Anderenfalls drohe die Einverleibung durch das "Weltwirtschaftsregime", das Menschen in Unternehmer verwandele, Gleichheit demontiere, den Staat zum Dienstleistungsunternehmen für Kunden umfunktioniere und Politik nur noch als Autoadministration des Bestehenden verstehe. Der Neoliberalismus als dunkler Schatten der Globalisierung darf sich nach Habermas nicht über das normative Selbstverständnis der Europäer legen. So ist dieser Gegner also schnell bezeichnet. Aber ob das Remedium einer politisierten Europaöffentlichkeit auch ins Werk zu setzen wäre, leuchtet vor allem einem Politikverständnis ein, das das "Europa der Französischen Revolution" mit dem "ideologischen Wettbewerb zwischen politischen Parteien" hochhält.

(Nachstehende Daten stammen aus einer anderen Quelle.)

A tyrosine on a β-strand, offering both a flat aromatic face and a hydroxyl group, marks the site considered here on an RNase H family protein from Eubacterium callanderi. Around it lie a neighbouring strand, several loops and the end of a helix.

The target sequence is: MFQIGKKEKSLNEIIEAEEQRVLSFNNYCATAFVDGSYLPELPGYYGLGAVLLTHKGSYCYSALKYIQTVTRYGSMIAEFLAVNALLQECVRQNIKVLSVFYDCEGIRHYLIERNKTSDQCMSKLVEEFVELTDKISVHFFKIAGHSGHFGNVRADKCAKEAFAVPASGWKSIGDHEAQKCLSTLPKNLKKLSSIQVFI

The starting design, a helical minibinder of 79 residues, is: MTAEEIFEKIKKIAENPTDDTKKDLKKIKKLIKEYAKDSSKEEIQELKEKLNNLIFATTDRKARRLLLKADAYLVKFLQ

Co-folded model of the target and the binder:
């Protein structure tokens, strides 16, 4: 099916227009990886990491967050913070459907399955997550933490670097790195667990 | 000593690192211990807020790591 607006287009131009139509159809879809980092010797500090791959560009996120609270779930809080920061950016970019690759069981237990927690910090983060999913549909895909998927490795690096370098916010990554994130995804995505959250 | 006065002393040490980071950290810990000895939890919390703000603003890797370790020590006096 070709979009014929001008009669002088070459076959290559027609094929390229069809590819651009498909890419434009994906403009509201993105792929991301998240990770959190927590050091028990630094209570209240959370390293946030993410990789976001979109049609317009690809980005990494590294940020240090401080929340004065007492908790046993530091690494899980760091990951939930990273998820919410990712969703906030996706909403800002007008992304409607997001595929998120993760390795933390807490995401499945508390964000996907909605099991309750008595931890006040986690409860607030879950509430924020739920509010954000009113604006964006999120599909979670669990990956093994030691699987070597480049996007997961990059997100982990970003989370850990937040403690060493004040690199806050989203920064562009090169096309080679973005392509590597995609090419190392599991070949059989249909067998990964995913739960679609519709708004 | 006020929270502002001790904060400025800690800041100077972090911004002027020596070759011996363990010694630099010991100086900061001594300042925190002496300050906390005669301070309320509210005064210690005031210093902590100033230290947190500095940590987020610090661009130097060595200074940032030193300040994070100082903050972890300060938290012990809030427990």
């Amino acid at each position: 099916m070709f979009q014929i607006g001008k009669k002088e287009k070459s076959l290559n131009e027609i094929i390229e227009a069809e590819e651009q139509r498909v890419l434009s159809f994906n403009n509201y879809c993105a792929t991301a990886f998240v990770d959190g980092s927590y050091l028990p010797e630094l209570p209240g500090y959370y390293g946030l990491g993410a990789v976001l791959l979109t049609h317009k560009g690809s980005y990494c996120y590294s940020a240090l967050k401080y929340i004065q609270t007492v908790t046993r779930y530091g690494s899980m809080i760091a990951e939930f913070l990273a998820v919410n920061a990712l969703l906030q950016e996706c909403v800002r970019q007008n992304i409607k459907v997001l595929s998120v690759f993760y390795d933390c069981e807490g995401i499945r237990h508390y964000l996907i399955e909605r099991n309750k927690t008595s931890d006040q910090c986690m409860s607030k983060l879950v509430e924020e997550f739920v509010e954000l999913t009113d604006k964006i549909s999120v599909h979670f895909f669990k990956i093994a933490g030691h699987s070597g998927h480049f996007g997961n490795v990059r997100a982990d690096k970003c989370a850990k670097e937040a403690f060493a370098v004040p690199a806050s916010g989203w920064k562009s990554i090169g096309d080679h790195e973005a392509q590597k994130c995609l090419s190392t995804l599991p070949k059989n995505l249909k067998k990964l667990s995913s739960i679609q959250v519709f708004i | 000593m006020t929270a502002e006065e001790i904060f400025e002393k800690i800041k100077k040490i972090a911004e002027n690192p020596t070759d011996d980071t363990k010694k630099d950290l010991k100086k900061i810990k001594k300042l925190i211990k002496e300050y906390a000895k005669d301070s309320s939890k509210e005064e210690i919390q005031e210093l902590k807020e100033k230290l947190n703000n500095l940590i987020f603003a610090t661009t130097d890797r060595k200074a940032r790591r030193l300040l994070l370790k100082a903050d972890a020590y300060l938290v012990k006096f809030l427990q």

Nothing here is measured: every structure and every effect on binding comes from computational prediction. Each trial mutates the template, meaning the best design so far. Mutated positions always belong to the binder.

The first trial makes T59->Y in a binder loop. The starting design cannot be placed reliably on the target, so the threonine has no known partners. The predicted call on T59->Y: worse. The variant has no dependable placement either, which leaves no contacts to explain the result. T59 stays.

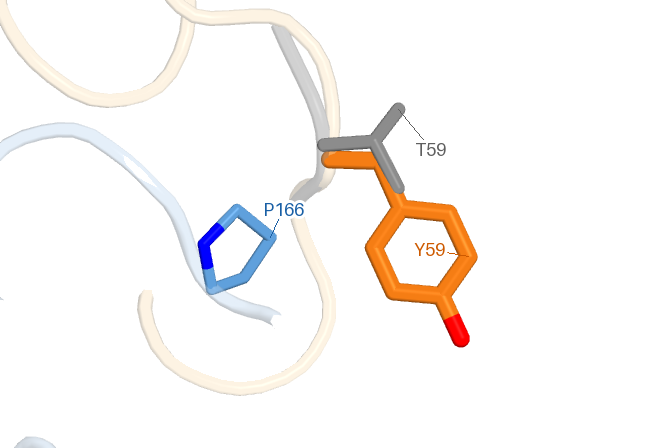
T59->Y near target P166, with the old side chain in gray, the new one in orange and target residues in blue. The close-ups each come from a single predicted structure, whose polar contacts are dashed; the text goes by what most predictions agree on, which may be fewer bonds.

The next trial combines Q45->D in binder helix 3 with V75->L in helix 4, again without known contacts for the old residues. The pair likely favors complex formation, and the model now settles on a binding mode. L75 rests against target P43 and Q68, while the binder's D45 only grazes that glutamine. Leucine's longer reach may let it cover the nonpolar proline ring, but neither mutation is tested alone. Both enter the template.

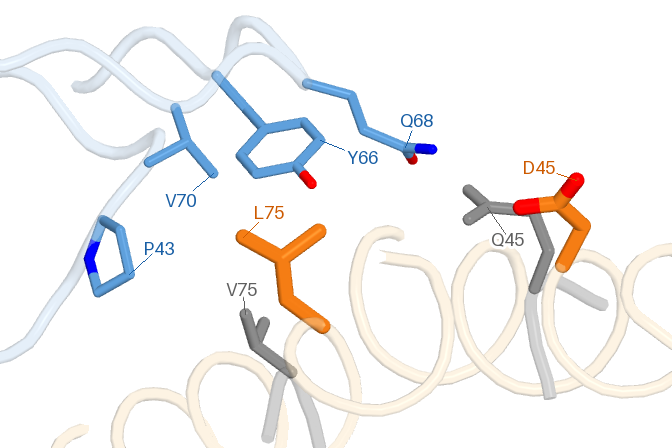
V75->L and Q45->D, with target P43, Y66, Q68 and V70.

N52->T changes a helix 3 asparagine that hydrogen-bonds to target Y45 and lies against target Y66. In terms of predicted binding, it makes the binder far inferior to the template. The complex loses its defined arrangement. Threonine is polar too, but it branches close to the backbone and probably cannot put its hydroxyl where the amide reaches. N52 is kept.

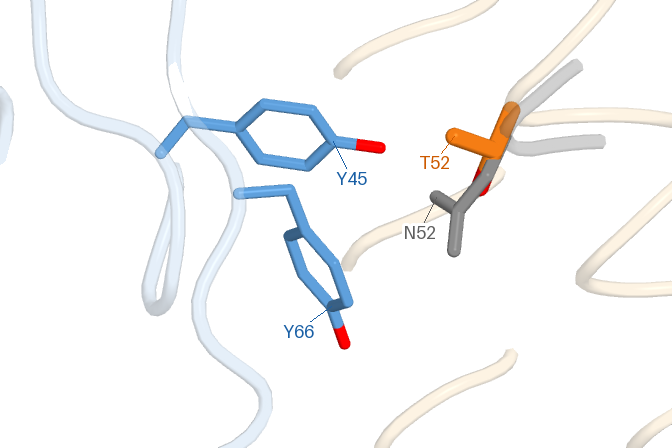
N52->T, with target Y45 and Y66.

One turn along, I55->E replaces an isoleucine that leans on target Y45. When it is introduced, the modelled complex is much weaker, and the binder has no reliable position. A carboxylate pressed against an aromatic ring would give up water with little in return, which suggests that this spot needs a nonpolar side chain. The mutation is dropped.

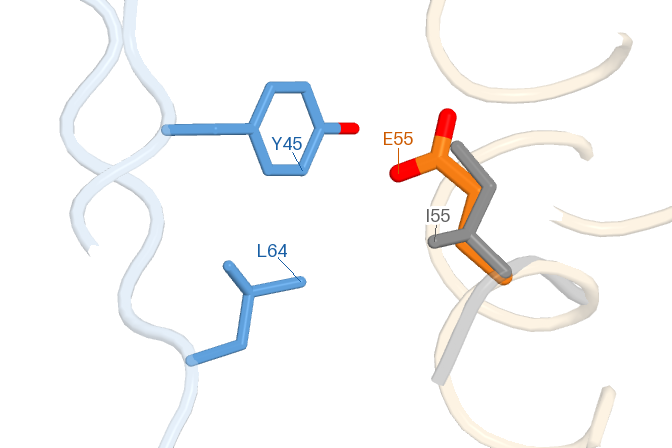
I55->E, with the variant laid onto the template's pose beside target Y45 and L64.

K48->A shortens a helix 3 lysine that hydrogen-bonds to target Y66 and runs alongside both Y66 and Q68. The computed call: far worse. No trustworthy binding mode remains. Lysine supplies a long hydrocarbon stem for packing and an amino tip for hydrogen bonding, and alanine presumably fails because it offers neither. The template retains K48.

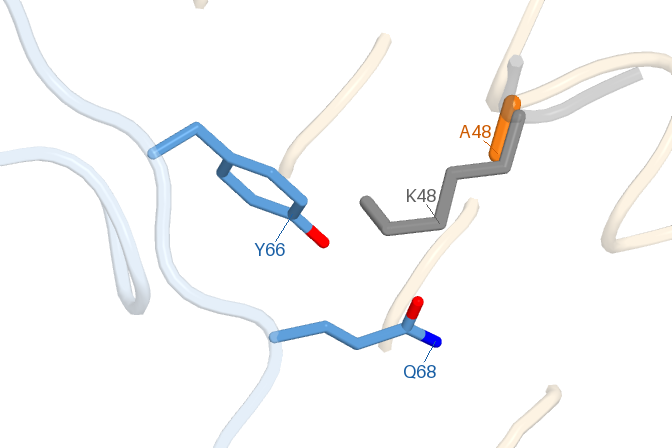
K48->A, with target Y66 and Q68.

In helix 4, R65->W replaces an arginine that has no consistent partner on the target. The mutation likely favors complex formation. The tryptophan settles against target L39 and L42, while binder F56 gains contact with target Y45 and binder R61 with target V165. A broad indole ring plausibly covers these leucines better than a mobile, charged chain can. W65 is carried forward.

Auch jenseits der geläufigen Kritik an einer Parteiendemokratie, die den politischen Diskurs als selbstreferentielles Machtspiel beeinträchtigt, regen sich Zweifel an der politischen Lebensform "Europa". Habermas sieht eine postnationale Demokratie, die auf "gegenseitiger Anerkennung der Differenzen zwischen stolzen Nationalkulturen" beruht. Selbst wenn die "stolzen Nationalkulturen" von Habermas mit moderat ironischem Unterton formuliert sein mögen, stört an dieser Vision ihr pastoraler, fast weltenthobener Klang jenseits der brisanten Konfliktlinien. An Stelle der gegenseitigen Anerkennung von Differenzen ist längst ein wechselseitig einvernehmliches Desinteresse getreten. Überdies werden die heterogenen Kulturen nicht nur auf dem Unterhaltungssektor von Medienindustrien inzwischen global gleichgeschaltet - mit der Folge, dass nationale Besonderheiten auch der politischen Kultur immer weiter einschrumpfen.

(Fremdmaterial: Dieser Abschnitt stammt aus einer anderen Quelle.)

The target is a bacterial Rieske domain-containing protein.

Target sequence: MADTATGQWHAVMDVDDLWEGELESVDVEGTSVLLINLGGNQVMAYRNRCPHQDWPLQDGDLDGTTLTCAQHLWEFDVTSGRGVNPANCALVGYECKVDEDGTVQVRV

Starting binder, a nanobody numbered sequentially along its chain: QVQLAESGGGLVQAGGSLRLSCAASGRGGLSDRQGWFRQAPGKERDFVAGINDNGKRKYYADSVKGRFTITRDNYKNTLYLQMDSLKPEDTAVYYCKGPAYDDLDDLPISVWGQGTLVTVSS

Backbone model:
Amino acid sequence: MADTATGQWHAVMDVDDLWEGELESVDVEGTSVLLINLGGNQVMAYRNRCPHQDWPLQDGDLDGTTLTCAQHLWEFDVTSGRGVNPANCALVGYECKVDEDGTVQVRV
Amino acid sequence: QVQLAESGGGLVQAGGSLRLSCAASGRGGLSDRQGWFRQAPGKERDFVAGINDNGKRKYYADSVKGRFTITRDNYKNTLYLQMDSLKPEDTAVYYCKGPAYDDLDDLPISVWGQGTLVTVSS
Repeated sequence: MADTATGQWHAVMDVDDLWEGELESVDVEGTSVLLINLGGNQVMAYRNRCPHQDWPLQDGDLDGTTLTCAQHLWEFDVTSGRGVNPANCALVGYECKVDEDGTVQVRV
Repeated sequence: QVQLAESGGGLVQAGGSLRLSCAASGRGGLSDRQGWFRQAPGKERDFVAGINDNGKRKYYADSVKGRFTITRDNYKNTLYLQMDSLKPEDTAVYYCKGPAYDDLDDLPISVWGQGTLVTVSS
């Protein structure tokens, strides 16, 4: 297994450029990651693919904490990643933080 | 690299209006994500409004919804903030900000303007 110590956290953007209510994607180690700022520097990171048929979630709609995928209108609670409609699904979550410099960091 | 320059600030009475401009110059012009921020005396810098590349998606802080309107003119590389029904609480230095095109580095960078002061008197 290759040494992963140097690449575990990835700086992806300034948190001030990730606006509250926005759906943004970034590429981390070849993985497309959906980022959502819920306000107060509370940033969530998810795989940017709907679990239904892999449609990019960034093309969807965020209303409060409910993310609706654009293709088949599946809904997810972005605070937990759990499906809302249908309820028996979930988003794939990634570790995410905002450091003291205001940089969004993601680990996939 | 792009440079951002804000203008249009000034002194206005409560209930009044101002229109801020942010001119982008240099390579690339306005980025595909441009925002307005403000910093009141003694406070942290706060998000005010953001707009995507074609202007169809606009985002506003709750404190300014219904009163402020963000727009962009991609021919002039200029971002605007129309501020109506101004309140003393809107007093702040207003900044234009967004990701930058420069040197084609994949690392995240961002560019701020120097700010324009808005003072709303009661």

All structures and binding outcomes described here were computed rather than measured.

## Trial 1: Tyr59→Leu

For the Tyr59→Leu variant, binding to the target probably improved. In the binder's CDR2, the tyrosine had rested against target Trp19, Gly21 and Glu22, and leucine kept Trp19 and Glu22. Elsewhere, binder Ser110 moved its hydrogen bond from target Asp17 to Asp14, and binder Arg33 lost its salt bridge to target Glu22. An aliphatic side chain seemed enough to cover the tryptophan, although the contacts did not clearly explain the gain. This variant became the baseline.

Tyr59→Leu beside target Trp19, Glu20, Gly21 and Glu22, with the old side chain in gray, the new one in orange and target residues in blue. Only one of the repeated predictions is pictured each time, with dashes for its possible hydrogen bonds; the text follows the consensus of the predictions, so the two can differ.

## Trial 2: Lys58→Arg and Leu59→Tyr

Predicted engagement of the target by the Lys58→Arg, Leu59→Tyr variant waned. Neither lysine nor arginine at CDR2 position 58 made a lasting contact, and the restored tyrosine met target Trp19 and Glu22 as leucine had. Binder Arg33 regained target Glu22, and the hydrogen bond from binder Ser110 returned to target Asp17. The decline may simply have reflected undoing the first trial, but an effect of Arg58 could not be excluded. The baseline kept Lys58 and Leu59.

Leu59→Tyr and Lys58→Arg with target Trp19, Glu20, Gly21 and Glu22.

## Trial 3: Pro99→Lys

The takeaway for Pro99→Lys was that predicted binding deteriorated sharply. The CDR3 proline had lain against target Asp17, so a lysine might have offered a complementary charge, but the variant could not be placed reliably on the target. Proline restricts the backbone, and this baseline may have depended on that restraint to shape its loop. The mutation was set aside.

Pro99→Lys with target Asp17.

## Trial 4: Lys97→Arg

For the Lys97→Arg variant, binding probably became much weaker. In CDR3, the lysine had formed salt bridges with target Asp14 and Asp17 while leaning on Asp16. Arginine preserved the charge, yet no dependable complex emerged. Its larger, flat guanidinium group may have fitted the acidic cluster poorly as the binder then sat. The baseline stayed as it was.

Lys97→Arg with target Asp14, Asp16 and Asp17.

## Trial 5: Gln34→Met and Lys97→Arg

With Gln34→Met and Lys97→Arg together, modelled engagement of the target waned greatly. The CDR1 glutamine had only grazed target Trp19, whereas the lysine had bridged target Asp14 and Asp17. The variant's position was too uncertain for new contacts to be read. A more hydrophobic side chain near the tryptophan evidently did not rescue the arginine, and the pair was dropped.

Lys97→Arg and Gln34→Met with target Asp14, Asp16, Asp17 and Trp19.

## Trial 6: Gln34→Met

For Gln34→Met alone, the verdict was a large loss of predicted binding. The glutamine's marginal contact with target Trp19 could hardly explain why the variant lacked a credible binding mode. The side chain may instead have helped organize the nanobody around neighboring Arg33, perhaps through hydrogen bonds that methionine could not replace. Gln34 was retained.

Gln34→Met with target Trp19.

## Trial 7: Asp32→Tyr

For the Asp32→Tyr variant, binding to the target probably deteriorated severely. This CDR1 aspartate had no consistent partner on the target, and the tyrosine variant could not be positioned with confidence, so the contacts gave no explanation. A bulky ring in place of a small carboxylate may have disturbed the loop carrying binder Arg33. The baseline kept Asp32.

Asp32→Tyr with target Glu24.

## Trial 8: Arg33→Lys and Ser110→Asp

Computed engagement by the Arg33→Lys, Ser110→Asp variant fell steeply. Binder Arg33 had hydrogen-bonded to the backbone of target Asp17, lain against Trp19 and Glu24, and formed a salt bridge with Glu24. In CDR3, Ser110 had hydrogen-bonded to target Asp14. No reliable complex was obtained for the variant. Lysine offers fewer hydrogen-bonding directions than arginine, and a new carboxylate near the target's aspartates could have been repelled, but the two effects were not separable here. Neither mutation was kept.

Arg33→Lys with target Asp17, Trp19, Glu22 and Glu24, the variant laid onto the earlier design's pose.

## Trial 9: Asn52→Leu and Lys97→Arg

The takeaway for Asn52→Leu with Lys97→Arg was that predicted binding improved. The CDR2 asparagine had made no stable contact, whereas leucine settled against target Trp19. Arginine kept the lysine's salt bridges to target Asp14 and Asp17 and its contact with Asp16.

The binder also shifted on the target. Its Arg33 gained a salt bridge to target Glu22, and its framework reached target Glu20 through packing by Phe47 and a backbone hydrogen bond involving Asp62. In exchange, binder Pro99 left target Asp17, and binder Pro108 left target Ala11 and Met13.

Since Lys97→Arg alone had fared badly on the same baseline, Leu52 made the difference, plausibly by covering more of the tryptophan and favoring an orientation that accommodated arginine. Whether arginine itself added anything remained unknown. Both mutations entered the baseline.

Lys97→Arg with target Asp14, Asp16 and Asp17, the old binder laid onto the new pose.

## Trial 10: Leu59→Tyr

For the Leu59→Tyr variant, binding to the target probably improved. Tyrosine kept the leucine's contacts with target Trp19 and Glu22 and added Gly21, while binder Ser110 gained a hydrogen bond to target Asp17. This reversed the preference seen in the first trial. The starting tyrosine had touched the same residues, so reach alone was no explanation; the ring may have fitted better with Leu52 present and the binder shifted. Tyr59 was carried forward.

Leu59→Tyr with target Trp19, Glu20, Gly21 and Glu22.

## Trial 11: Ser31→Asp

Aber auch die relative Homogenität europäischer Konstitutionen in ihrem Bekenntnis zu Menschenwürde und Bürgerrechten vermittelt wenig von "einer über Jahrhunderte zurückreichenden, attraktiv erneuerten Kultur", die Habermas so angelegen ist. Gerade der von Habermas hervorgehobene Nato-Kosovo-Einsatz, der auf Seiten der kontinentalen Staaten die Konturen eines künftigen Weltbürgerrechts erkennen ließe, legitimierte sich jenseits einer Verfassung. Zudem wurde hier deutlich, dass das Verfassungen übergreifende Menschenwürdeprinzip von seinen Sachwaltern je nach Opportunität unterschiedlich gehandhabt wird. Menschenrechtsverletzungen in Afrika, von Chinas himmlischem Frieden bis zu Russlands Tschetschenien-Krieg ganz zu schweigen, müssen Nato-Korrektive nicht befürchten - ob nun mit oder ohne Verfassung.

Freilich ist Habermas zuzugeben, dass die "blasse Abstraktion" von Verwaltung und Expertokratie nicht zur Begründung einer politischen Kultur Europas ausreicht. Aber die politische Kultur und gesamteuropäischen Lebensformen sind selbst blass bis anämisch geworden, weil die Ideale etwa der französischen Revolution und ihrer gemäßigten Fassungen in den Konstitutionen Europas längst nicht mehr ausreichen, den politisch flüchtigen Bürger zu mobilisieren. Der Attraktivitätsverlust einer partizipatorischen Öffentlichkeit, eines gesamteuropäischen Debattierzirkels, dem zudem die politischen Mittel zur Seite gestellt würden, die Interessen des Gemeinwesens auch effektiv zu verwirklichen, kann nicht allein an der Unlust von Intellektuellen und Politikern festgemacht werden, die die europäische Bevölkerung noch nicht für die transnationale Bürgergesellschaft reif gemacht hätten.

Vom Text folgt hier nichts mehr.